Арина провалилась в короткий тревожный сон. В благоухающем дачном сумраке (окна прикрыты ставнями, дверь занавешена марлей от мух) всегда хотелось спать.

— Сурки, ленивые.

Подтвердила хозяйка и заразительно зевнула.

— Дурной пример подаете, паразиты. А, впрочем, можно и подремать. После сытного обеда по закону великого древнего грека Архимеда полагается… Чего там собственно то говорится?

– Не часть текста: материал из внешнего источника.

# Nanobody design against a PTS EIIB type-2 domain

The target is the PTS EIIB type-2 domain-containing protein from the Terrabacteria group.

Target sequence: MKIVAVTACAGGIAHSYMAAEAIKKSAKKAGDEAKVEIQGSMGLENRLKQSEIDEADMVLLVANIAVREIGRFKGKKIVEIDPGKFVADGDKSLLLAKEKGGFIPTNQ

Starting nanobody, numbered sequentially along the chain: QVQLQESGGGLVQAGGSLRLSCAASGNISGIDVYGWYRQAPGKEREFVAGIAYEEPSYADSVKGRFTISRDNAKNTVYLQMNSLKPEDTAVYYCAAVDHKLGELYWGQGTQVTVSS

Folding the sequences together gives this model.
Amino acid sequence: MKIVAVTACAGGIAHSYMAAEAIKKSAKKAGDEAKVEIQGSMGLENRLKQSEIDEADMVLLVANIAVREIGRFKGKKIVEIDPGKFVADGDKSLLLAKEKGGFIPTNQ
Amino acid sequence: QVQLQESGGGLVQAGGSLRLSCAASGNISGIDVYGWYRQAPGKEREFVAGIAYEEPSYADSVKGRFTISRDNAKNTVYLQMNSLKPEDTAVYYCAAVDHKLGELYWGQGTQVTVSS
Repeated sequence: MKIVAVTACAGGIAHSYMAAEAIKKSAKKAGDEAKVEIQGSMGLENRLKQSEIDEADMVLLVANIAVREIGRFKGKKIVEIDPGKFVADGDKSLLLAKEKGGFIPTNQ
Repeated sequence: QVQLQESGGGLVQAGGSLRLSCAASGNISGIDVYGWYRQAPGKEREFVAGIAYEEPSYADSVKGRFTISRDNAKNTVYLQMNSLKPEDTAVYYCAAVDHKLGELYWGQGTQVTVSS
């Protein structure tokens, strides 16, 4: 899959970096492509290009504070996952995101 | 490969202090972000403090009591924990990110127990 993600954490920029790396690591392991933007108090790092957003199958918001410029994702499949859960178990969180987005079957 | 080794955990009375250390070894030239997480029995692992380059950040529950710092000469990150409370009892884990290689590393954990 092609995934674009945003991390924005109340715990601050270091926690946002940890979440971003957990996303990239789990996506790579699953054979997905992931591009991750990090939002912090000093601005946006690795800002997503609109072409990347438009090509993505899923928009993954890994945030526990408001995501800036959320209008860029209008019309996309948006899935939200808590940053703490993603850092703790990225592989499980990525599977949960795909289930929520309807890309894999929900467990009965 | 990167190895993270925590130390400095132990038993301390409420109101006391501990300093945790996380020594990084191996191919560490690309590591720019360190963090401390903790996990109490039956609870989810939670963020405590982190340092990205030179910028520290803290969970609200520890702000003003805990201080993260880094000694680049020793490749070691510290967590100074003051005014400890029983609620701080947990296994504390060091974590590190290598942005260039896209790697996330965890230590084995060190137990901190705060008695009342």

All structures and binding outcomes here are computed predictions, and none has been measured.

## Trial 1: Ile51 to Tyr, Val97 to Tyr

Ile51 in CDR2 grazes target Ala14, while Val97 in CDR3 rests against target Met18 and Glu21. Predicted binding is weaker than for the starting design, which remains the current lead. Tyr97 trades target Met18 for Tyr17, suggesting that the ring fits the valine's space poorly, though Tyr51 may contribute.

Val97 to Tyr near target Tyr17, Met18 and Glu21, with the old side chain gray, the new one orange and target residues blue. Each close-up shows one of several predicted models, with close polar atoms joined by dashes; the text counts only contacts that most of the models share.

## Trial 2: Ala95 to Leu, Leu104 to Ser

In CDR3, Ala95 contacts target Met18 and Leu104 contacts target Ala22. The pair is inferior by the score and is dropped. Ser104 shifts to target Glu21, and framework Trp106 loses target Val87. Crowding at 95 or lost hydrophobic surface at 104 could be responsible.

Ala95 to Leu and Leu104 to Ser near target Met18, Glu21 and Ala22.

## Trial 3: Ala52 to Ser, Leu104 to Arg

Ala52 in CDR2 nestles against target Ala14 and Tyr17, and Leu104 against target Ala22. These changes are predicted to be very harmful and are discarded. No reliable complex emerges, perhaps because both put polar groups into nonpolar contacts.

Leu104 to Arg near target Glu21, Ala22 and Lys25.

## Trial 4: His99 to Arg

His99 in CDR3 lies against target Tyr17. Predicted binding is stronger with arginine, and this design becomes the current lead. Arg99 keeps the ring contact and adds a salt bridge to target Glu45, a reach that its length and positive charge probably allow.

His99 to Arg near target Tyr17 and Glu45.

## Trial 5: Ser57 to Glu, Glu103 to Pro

Лодыри усердно сопят и не отвечают.

* * *

На дачу Арину брали редко. Помощи от нее никакой, хлопот, правда, особенных тоже не доставляет. Подруги, повзрослев, изрядно отдалились друг от друга. Хотя, как и прежде, звонок в дверь мог раздаться безо всякого предупреждения. И любая половина этого странного тандема имела право плакать или смеяться не одна, а ВМЕСТЕ. Практически в любое время суток. Была бы необходимость.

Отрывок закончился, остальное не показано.